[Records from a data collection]

---*---

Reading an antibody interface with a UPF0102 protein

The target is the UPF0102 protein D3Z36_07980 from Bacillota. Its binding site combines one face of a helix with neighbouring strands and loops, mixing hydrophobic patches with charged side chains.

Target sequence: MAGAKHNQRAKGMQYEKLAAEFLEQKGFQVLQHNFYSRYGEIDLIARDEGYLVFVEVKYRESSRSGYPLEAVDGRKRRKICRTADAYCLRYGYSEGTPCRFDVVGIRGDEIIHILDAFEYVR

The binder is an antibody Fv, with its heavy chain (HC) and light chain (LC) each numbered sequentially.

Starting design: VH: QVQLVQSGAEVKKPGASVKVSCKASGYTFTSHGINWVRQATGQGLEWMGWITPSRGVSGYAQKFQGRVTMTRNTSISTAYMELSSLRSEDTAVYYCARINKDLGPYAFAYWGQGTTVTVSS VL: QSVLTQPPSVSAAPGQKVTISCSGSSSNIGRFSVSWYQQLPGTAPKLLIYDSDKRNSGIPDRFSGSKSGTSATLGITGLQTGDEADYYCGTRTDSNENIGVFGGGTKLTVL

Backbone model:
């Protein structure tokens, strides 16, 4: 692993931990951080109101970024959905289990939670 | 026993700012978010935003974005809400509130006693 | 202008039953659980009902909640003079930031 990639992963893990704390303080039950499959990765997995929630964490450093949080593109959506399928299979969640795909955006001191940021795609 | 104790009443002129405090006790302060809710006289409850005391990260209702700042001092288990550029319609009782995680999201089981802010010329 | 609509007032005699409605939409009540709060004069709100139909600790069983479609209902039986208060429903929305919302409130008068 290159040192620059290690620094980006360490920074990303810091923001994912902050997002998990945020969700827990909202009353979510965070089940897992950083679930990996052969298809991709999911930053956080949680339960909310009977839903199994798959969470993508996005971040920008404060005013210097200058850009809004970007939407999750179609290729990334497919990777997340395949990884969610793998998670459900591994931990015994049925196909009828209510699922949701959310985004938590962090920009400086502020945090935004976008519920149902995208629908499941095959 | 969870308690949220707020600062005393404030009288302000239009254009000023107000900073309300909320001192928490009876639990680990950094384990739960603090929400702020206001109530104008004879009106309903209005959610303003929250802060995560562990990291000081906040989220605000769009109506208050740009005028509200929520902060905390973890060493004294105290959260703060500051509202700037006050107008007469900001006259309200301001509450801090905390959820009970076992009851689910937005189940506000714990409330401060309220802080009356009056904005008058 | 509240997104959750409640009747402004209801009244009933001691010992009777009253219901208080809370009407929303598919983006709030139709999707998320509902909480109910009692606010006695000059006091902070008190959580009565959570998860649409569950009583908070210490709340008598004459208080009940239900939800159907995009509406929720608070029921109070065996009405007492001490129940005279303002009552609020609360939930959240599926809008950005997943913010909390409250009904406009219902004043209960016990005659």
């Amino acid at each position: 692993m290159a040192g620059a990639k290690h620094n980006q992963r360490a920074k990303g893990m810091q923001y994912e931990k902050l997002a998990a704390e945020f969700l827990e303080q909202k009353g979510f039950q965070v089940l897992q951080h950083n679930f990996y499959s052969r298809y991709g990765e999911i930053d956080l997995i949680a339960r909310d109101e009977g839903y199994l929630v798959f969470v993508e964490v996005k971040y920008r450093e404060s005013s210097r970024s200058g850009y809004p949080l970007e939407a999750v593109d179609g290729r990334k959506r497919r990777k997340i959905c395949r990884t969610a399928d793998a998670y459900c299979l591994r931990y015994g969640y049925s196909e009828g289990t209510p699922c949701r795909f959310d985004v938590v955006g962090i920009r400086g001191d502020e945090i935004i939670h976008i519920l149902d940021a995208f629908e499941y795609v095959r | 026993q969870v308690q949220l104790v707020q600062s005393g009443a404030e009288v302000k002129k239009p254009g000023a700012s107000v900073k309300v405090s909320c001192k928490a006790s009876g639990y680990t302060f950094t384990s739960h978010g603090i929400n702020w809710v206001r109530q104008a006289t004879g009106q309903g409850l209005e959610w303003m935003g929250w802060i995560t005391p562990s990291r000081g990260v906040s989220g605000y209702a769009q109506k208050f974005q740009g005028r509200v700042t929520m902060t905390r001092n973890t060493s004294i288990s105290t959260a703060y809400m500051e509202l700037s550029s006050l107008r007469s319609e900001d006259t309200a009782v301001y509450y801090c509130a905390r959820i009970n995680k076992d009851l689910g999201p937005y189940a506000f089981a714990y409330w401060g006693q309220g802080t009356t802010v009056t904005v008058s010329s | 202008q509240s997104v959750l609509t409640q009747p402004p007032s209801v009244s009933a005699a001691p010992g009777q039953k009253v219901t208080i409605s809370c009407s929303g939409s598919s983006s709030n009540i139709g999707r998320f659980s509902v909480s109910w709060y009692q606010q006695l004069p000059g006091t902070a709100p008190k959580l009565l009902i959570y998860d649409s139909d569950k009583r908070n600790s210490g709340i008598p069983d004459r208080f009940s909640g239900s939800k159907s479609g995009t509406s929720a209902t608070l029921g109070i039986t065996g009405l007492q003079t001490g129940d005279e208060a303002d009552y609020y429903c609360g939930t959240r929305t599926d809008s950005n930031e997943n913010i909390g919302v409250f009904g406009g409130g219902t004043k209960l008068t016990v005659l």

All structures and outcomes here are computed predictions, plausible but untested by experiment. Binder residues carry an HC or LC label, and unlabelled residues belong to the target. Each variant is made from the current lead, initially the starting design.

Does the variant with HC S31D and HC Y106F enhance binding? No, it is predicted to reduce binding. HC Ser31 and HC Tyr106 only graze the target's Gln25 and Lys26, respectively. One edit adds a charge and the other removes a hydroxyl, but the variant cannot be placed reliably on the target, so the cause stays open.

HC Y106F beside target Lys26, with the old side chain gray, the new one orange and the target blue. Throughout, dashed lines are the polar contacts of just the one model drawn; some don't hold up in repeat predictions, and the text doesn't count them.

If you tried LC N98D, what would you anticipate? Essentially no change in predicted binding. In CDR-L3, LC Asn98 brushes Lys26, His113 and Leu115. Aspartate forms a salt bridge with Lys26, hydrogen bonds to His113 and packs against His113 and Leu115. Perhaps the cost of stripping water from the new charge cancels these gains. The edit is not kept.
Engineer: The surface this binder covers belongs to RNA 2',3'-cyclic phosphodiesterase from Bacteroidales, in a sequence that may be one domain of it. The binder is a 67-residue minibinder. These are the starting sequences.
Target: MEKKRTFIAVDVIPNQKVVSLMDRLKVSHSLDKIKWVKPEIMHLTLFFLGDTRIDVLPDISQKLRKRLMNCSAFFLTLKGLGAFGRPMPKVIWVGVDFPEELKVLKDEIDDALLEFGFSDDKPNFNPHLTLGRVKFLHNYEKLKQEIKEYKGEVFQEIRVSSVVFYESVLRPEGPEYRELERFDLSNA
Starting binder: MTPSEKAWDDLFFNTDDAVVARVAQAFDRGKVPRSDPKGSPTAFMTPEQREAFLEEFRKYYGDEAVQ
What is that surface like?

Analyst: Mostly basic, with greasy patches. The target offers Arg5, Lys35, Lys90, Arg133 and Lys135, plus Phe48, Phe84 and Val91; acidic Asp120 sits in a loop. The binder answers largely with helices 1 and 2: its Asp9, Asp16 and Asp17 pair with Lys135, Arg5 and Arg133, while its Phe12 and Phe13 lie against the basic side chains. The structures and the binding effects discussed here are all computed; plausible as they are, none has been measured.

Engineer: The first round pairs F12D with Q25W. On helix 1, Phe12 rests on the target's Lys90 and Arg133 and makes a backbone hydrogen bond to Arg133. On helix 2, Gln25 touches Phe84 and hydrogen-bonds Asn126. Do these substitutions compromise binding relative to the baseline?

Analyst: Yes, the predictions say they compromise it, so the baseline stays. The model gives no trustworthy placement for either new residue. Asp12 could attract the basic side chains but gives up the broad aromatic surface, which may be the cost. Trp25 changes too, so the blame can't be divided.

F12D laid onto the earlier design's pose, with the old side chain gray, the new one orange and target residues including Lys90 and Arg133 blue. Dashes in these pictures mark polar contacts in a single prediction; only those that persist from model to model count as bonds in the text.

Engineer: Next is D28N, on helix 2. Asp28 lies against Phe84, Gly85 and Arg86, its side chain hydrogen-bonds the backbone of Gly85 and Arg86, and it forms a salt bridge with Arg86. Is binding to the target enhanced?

---*---

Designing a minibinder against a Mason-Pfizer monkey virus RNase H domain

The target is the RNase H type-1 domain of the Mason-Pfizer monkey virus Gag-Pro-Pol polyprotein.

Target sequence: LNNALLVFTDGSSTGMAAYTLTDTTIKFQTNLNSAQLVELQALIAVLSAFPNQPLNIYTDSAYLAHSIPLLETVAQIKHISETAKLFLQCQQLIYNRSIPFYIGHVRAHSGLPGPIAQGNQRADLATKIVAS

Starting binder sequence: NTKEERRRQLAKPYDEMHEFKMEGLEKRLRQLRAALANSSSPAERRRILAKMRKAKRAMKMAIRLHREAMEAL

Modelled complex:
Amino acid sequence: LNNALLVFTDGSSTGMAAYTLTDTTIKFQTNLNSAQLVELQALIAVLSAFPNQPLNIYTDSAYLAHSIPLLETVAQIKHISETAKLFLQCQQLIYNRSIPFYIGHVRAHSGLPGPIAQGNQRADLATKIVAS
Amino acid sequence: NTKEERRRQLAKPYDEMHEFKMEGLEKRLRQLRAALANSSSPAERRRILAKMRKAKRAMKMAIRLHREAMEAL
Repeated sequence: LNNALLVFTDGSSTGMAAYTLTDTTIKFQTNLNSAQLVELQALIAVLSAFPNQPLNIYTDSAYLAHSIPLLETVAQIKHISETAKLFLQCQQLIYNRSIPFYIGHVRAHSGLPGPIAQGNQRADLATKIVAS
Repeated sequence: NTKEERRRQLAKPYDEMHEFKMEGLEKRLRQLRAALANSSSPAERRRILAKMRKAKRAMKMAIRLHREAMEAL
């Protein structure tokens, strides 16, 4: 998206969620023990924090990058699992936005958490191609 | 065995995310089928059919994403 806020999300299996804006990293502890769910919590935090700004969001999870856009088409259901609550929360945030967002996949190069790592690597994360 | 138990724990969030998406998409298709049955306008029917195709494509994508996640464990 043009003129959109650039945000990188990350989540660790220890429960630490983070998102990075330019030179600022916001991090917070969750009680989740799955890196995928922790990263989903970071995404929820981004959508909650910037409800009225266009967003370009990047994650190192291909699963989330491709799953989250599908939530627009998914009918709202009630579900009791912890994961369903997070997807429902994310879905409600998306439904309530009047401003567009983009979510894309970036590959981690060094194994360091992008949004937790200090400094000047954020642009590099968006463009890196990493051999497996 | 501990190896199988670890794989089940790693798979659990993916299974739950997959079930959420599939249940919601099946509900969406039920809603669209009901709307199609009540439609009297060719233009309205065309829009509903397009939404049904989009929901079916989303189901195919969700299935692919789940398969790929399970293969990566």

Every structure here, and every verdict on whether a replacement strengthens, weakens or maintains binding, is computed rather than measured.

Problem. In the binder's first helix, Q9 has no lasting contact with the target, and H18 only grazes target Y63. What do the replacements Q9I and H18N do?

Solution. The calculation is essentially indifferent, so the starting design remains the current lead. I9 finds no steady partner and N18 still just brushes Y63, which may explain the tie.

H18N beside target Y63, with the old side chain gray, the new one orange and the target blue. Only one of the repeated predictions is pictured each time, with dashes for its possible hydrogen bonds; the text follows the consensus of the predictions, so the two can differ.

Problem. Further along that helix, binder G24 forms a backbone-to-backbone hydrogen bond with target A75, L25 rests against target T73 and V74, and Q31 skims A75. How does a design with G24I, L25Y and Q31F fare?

---*---

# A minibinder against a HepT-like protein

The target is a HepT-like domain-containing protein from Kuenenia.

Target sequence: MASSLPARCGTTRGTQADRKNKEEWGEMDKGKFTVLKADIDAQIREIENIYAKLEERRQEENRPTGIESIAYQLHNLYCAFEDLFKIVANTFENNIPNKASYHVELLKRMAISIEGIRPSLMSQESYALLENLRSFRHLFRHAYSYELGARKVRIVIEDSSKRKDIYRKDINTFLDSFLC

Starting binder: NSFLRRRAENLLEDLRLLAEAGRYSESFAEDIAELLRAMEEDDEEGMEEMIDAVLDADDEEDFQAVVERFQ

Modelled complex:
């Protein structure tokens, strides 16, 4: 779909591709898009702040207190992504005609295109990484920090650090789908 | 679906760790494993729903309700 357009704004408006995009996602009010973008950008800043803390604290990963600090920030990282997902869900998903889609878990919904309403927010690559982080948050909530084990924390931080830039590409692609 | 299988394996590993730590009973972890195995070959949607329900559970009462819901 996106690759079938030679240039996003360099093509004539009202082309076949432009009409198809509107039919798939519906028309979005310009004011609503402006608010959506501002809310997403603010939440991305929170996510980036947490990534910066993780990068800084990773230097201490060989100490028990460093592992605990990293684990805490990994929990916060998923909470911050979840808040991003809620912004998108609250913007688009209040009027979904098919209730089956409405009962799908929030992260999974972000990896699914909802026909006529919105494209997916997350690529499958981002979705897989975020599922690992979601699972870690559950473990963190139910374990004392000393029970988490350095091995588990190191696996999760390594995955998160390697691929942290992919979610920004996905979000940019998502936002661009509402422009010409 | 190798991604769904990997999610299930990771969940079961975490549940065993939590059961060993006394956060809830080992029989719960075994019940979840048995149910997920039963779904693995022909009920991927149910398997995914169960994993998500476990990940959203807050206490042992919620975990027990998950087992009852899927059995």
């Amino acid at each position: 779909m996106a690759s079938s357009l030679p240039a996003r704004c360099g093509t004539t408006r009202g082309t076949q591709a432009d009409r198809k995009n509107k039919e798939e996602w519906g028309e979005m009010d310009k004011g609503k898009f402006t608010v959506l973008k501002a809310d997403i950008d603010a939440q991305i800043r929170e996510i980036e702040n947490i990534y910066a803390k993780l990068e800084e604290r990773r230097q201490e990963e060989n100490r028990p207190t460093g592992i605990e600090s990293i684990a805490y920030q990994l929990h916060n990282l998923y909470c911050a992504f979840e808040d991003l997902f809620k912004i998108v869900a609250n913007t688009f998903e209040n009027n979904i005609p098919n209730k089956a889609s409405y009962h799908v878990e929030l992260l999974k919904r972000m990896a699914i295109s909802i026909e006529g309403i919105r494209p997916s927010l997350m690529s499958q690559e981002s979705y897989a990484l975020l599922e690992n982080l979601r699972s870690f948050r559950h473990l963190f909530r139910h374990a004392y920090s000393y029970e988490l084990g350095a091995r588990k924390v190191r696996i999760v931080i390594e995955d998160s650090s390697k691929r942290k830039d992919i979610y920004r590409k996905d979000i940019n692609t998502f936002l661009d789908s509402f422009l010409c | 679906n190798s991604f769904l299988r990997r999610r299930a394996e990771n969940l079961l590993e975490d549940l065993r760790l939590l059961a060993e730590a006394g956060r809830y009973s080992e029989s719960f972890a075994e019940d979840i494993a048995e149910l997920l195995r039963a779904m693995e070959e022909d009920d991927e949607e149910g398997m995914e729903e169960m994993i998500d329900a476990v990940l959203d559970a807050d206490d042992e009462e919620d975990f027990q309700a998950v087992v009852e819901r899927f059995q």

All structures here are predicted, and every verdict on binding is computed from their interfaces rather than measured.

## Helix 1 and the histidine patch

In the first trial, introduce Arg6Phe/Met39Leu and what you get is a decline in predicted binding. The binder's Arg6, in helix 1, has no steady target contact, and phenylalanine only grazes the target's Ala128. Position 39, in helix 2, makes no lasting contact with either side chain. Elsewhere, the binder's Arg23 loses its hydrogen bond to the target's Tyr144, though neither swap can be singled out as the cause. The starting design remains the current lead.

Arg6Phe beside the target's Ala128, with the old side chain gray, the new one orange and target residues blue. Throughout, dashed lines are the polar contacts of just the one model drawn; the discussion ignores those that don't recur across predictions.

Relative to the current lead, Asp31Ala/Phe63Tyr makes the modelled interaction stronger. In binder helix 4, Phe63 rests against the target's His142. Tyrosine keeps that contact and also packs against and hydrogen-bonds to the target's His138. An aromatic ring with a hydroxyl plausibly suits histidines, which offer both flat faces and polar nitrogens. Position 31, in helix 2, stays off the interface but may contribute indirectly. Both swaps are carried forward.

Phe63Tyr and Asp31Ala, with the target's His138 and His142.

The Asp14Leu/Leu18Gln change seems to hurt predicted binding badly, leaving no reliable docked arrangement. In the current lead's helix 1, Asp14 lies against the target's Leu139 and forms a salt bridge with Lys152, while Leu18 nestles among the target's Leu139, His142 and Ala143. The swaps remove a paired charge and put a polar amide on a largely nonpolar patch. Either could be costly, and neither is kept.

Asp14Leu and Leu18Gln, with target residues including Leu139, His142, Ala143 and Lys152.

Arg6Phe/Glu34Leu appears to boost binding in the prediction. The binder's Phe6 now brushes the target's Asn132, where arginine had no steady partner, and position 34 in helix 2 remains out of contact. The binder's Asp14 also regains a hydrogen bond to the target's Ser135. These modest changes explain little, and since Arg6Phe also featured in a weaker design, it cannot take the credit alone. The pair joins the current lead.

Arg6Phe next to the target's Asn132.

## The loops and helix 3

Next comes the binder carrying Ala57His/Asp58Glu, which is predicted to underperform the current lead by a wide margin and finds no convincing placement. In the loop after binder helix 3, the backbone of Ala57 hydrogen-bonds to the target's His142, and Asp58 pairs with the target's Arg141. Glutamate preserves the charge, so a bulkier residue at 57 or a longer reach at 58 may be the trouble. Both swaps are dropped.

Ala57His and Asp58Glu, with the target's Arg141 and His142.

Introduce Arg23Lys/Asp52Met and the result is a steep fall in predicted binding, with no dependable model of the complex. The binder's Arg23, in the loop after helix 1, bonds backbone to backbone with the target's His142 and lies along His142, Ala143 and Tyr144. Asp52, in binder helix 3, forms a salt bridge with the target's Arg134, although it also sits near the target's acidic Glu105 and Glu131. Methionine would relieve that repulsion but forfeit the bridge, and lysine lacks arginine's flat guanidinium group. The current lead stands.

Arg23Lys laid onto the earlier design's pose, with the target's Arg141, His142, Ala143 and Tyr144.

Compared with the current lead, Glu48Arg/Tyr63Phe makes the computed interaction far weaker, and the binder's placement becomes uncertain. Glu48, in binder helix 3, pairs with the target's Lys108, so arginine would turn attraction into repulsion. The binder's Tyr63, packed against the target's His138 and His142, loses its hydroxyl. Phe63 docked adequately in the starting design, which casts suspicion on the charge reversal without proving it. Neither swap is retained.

---*---

Exercise brief: How many lines in the records above contain the word "those"? Answer with the number only.

Answer space: 2